TASK PROMPT: The records sit below. Return every line in them that holds the word "What".

RECORDED INFORMATION:
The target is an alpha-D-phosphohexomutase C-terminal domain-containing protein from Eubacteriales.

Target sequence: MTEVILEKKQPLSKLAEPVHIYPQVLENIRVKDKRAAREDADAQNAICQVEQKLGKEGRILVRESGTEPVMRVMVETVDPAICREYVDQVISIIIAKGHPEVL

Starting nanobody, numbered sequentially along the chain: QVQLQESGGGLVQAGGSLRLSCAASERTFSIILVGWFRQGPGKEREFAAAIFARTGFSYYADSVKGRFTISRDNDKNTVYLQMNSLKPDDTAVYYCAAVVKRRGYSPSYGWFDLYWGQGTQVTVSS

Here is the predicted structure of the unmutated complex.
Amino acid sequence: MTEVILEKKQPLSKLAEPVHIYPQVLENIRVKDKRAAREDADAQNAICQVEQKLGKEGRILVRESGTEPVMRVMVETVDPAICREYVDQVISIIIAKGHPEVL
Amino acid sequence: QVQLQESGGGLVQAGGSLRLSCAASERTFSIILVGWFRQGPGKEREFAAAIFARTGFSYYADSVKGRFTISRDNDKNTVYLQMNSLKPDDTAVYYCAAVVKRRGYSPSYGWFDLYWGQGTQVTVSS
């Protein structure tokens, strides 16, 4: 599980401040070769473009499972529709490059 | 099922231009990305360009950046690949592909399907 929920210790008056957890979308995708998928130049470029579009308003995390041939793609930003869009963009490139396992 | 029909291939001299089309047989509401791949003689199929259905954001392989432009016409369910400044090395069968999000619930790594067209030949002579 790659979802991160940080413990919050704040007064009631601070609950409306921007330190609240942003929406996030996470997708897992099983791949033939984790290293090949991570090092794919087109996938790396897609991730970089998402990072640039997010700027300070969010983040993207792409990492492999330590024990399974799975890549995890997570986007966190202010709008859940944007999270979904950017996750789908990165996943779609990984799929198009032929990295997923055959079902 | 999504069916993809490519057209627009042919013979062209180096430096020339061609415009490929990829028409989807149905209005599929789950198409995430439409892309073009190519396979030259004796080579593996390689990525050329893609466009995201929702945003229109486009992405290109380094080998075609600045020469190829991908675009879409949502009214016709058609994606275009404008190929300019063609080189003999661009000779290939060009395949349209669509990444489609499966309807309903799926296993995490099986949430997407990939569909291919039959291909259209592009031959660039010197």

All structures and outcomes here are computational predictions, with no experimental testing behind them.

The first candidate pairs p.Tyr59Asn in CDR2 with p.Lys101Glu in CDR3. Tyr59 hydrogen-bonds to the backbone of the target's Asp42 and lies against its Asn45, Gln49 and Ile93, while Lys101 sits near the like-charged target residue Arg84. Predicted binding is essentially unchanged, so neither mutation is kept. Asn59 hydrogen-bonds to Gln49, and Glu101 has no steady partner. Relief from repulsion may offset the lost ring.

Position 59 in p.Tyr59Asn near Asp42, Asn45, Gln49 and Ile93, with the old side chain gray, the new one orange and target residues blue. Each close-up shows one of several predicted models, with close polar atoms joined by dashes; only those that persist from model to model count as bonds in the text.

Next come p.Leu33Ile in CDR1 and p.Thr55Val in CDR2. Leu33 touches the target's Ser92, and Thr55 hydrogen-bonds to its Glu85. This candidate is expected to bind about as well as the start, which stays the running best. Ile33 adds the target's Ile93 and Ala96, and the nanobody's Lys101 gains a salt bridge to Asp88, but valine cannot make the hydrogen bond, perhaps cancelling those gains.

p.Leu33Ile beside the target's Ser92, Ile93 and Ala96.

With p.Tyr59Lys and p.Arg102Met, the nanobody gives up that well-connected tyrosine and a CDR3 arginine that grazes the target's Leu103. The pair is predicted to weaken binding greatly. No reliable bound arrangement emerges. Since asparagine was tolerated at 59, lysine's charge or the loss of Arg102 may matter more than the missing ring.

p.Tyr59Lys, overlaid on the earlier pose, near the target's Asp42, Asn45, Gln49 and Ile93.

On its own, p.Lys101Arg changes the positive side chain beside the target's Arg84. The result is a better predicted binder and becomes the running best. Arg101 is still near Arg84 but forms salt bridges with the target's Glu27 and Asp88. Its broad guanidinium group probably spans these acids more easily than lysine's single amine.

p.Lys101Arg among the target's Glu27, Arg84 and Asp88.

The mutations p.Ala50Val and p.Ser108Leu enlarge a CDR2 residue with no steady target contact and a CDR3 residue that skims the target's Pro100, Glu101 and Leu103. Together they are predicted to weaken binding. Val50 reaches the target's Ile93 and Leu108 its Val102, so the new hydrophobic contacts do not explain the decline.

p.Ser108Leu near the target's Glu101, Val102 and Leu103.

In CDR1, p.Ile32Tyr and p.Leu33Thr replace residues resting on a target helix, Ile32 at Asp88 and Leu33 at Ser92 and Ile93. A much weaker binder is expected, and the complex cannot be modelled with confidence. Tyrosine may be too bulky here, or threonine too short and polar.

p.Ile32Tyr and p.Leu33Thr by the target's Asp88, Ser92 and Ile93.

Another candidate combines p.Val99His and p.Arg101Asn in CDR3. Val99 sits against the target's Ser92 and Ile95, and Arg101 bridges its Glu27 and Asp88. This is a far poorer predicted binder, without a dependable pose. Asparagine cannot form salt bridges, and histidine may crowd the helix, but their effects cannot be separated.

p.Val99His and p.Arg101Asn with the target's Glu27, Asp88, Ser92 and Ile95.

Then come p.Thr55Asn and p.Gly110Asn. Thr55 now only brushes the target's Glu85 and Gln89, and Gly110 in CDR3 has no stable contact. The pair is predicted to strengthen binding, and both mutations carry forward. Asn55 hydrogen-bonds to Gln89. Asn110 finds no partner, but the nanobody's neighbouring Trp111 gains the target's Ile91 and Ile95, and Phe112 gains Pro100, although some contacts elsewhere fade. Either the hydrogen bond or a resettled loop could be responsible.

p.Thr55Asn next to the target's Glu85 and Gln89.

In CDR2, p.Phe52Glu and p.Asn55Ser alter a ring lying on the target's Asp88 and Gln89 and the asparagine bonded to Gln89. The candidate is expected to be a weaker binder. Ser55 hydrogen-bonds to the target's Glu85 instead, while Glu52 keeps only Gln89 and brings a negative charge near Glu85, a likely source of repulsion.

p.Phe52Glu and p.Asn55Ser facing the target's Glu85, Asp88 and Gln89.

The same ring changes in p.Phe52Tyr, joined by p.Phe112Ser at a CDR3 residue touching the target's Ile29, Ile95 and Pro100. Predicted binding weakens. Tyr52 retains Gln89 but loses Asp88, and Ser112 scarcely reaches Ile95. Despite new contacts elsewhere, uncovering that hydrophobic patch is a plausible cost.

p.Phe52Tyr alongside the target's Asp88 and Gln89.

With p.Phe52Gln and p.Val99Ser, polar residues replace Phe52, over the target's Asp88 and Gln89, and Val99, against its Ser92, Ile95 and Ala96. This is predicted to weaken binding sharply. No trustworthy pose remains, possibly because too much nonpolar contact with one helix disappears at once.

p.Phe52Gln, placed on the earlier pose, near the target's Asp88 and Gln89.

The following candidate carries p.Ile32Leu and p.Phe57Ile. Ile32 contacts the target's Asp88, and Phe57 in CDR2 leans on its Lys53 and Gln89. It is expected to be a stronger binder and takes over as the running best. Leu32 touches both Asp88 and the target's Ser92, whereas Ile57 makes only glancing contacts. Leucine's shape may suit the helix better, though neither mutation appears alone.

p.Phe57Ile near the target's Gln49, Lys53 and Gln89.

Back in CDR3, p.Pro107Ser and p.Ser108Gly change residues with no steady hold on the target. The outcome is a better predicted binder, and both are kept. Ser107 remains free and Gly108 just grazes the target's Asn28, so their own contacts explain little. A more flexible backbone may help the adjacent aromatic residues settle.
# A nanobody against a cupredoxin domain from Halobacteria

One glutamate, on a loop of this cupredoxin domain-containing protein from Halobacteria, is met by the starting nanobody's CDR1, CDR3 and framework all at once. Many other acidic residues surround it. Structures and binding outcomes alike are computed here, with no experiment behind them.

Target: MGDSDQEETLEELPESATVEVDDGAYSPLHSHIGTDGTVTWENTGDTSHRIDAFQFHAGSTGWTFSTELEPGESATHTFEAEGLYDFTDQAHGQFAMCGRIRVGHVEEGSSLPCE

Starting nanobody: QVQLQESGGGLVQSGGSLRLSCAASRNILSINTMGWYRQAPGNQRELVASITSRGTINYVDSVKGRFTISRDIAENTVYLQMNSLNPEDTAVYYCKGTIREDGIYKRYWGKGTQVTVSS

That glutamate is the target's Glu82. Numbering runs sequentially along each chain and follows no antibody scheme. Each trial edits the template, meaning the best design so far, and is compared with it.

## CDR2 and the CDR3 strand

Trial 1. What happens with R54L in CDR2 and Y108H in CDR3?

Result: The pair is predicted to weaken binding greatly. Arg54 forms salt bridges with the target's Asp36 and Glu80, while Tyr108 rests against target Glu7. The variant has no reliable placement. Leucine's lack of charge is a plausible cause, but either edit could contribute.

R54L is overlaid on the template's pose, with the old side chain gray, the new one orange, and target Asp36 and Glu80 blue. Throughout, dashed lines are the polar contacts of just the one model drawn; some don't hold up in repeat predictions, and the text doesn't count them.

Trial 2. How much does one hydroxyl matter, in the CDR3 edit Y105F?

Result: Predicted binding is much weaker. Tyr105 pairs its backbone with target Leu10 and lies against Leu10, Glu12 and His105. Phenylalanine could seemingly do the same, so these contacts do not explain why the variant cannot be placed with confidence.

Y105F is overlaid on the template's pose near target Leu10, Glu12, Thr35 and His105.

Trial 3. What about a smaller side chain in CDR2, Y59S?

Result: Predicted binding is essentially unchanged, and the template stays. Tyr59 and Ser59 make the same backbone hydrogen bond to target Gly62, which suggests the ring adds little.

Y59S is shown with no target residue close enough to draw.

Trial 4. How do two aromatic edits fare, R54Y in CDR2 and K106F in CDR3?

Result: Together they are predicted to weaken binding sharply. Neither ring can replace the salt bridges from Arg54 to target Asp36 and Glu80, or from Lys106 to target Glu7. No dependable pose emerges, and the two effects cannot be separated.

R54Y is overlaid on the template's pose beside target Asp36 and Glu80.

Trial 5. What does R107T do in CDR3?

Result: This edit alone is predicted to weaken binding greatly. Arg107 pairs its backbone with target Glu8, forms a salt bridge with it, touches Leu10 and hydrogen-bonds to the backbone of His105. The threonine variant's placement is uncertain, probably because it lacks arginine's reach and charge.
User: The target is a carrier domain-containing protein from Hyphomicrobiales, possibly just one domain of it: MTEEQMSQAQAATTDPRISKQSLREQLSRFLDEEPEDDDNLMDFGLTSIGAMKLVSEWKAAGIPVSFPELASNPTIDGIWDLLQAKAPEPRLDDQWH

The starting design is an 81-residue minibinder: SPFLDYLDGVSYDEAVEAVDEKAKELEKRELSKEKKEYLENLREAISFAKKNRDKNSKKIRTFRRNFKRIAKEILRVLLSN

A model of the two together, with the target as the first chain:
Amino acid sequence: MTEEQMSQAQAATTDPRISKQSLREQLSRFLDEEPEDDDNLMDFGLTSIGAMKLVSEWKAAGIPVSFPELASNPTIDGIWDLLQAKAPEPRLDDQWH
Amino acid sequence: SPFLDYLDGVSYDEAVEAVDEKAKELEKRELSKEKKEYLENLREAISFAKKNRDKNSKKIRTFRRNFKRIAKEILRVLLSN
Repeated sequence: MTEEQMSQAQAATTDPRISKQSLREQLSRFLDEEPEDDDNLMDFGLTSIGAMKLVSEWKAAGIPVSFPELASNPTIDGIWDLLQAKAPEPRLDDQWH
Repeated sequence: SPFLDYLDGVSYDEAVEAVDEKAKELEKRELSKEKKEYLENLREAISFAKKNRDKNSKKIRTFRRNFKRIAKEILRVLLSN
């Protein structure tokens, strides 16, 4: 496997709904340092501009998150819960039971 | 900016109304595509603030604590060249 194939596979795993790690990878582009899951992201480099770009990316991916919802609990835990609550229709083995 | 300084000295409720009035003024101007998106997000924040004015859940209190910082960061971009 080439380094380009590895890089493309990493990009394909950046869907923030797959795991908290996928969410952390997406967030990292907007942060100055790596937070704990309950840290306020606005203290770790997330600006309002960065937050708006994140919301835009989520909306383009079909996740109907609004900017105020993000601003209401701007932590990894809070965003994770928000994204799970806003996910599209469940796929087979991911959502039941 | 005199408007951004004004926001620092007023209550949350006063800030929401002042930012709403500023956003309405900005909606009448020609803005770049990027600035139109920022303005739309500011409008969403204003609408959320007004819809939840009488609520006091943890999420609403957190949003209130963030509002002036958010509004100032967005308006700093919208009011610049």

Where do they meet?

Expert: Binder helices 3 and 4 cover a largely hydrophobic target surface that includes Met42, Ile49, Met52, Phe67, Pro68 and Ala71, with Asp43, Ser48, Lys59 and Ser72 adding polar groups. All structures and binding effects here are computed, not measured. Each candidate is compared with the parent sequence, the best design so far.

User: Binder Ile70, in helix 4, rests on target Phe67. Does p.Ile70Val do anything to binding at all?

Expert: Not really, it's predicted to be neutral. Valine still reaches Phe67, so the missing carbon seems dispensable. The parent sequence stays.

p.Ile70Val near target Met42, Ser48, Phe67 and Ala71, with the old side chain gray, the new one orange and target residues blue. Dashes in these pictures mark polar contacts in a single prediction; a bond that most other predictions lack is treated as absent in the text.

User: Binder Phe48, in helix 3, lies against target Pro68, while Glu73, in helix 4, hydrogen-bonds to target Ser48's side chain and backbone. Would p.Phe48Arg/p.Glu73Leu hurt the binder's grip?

EXERCISE SOLUTION:
Trial 1. What happens with R54L in CDR2 and Y108H in CDR3?
Trial 3. What about a smaller side chain in CDR2, Y59S?
Trial 5. What does R107T do in CDR3?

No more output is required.